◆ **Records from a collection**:

== Segment start ==

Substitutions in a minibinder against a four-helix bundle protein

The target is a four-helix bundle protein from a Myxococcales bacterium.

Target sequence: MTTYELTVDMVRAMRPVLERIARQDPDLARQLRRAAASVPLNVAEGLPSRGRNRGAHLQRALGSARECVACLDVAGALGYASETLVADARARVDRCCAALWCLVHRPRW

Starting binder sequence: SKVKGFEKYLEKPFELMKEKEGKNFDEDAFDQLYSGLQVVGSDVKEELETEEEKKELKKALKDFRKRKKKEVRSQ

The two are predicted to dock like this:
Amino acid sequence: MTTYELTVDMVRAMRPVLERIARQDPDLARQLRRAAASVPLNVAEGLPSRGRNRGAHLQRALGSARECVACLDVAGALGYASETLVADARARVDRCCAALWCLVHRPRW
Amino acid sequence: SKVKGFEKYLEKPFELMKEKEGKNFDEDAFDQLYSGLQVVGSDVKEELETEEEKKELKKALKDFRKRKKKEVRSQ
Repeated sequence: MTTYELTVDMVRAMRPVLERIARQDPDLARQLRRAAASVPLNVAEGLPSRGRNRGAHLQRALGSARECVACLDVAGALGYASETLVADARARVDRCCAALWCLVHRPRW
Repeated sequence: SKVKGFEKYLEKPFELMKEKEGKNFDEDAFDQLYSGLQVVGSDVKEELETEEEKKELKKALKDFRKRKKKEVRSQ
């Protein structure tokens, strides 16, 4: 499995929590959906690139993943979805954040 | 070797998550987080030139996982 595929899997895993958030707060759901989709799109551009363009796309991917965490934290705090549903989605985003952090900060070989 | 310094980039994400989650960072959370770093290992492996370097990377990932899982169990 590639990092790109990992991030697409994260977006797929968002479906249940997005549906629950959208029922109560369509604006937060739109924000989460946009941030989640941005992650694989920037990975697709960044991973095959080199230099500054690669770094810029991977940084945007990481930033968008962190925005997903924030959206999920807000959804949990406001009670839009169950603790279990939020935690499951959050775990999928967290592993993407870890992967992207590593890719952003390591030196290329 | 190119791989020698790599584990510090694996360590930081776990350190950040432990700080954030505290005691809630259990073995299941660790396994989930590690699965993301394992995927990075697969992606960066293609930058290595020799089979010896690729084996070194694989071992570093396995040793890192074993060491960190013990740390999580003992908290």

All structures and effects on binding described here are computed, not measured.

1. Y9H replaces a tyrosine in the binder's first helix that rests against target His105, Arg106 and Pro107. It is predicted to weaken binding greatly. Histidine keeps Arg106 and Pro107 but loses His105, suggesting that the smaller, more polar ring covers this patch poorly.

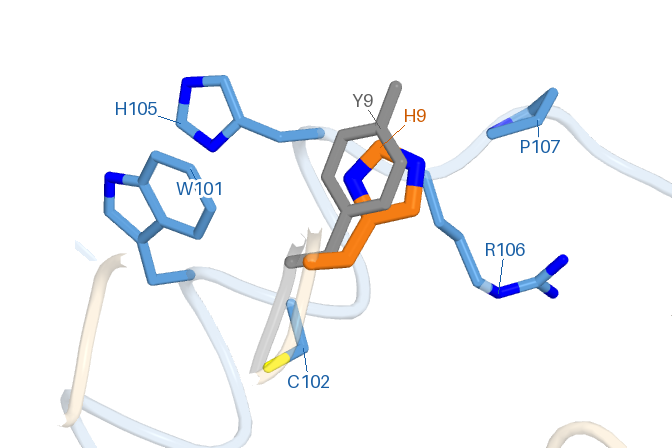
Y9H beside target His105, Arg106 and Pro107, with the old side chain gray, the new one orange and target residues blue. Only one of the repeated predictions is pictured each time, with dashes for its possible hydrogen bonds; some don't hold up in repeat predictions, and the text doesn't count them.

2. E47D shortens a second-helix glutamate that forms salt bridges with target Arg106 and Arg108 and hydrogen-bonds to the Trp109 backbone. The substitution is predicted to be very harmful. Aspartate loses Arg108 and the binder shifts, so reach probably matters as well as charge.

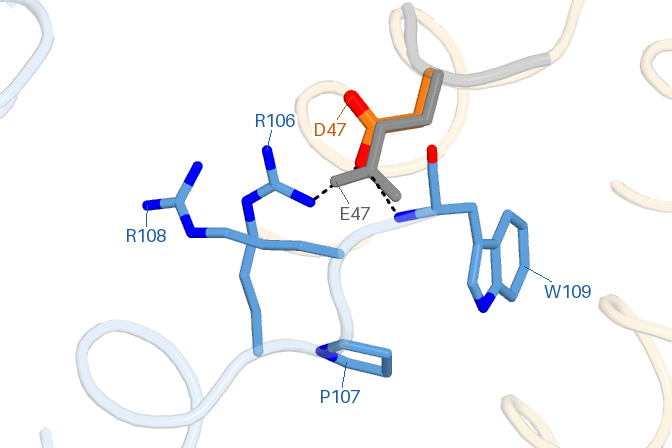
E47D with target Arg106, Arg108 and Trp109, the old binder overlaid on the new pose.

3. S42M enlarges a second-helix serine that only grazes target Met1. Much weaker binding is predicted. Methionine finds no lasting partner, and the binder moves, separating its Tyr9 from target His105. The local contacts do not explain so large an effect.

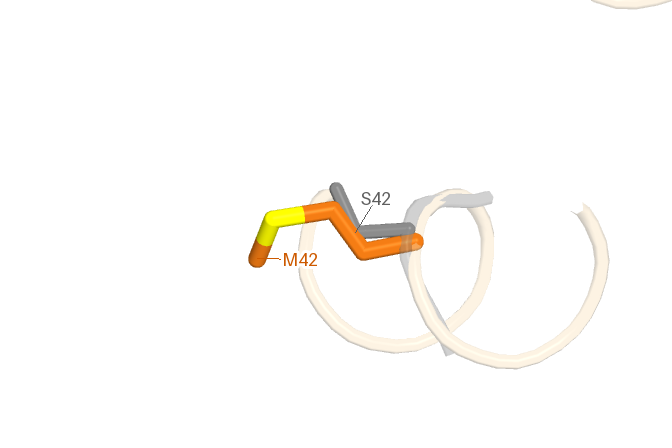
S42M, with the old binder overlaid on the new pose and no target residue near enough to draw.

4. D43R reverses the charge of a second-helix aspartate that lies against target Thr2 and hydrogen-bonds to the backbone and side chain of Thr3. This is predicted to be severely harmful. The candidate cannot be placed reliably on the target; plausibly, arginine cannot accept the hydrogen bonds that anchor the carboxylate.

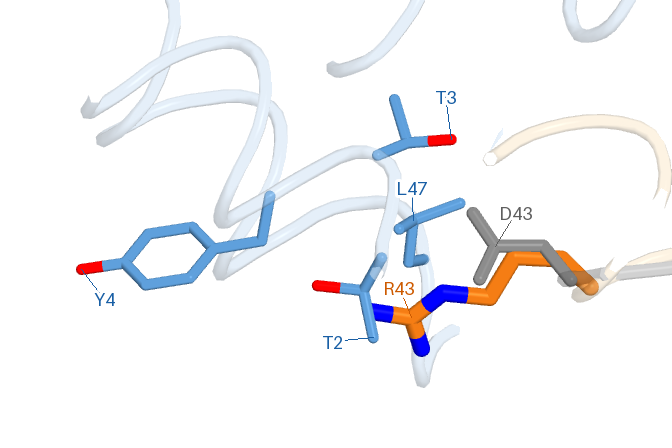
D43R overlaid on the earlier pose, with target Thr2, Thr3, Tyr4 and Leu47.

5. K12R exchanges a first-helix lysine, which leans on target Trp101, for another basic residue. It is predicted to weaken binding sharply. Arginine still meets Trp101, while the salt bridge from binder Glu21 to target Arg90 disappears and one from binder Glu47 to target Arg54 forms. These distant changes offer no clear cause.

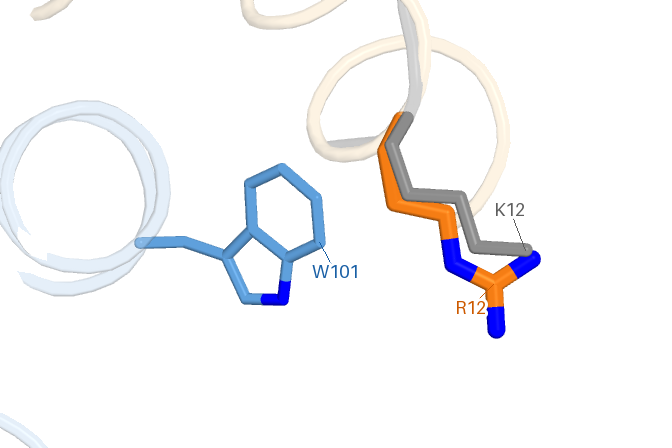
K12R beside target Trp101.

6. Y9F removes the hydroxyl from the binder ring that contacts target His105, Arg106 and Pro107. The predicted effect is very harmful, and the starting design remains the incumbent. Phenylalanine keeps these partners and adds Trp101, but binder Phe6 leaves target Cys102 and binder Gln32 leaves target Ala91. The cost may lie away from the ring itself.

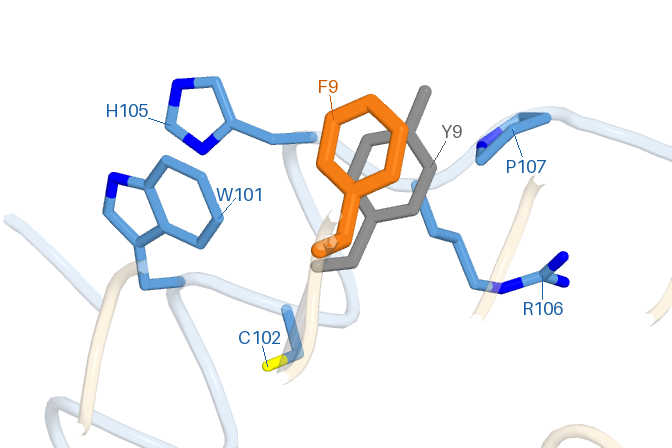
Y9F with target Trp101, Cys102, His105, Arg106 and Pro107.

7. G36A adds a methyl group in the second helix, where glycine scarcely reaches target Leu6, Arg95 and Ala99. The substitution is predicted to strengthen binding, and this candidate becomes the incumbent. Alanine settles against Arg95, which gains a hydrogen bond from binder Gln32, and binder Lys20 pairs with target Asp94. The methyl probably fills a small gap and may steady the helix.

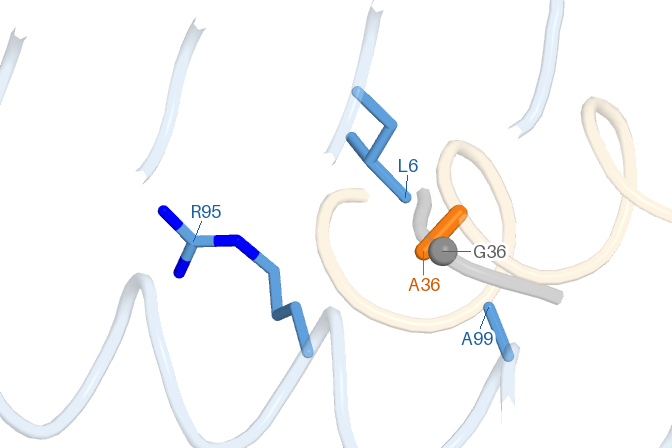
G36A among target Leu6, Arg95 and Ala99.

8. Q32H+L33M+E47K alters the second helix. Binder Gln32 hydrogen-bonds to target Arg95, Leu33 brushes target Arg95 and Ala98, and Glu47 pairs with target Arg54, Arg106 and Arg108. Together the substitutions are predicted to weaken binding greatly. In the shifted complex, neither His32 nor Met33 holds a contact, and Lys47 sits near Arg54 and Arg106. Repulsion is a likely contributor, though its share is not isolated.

== Segment end ==

◆ **WHAT TO DO**: Copy the records above faithfully. Begin at their first line, end at the line containing "The two are", and include nothing else.

◆ **RESPONSE AREA**:
Substitutions in a minibinder against a four-helix bundle protein

The target is a four-helix bundle protein from a Myxococcales bacterium.

Target sequence: MTTYELTVDMVRAMRPVLERIARQDPDLARQLRRAAASVPLNVAEGLPSRGRNRGAHLQRALGSARECVACLDVAGALGYASETLVADARARVDRCCAALWCLVHRPRW

Starting binder sequence: SKVKGFEKYLEKPFELMKEKEGKNFDEDAFDQLYSGLQVVGSDVKEELETEEEKKELKKALKDFRKRKKKEVRSQ

The two are predicted to dock like this:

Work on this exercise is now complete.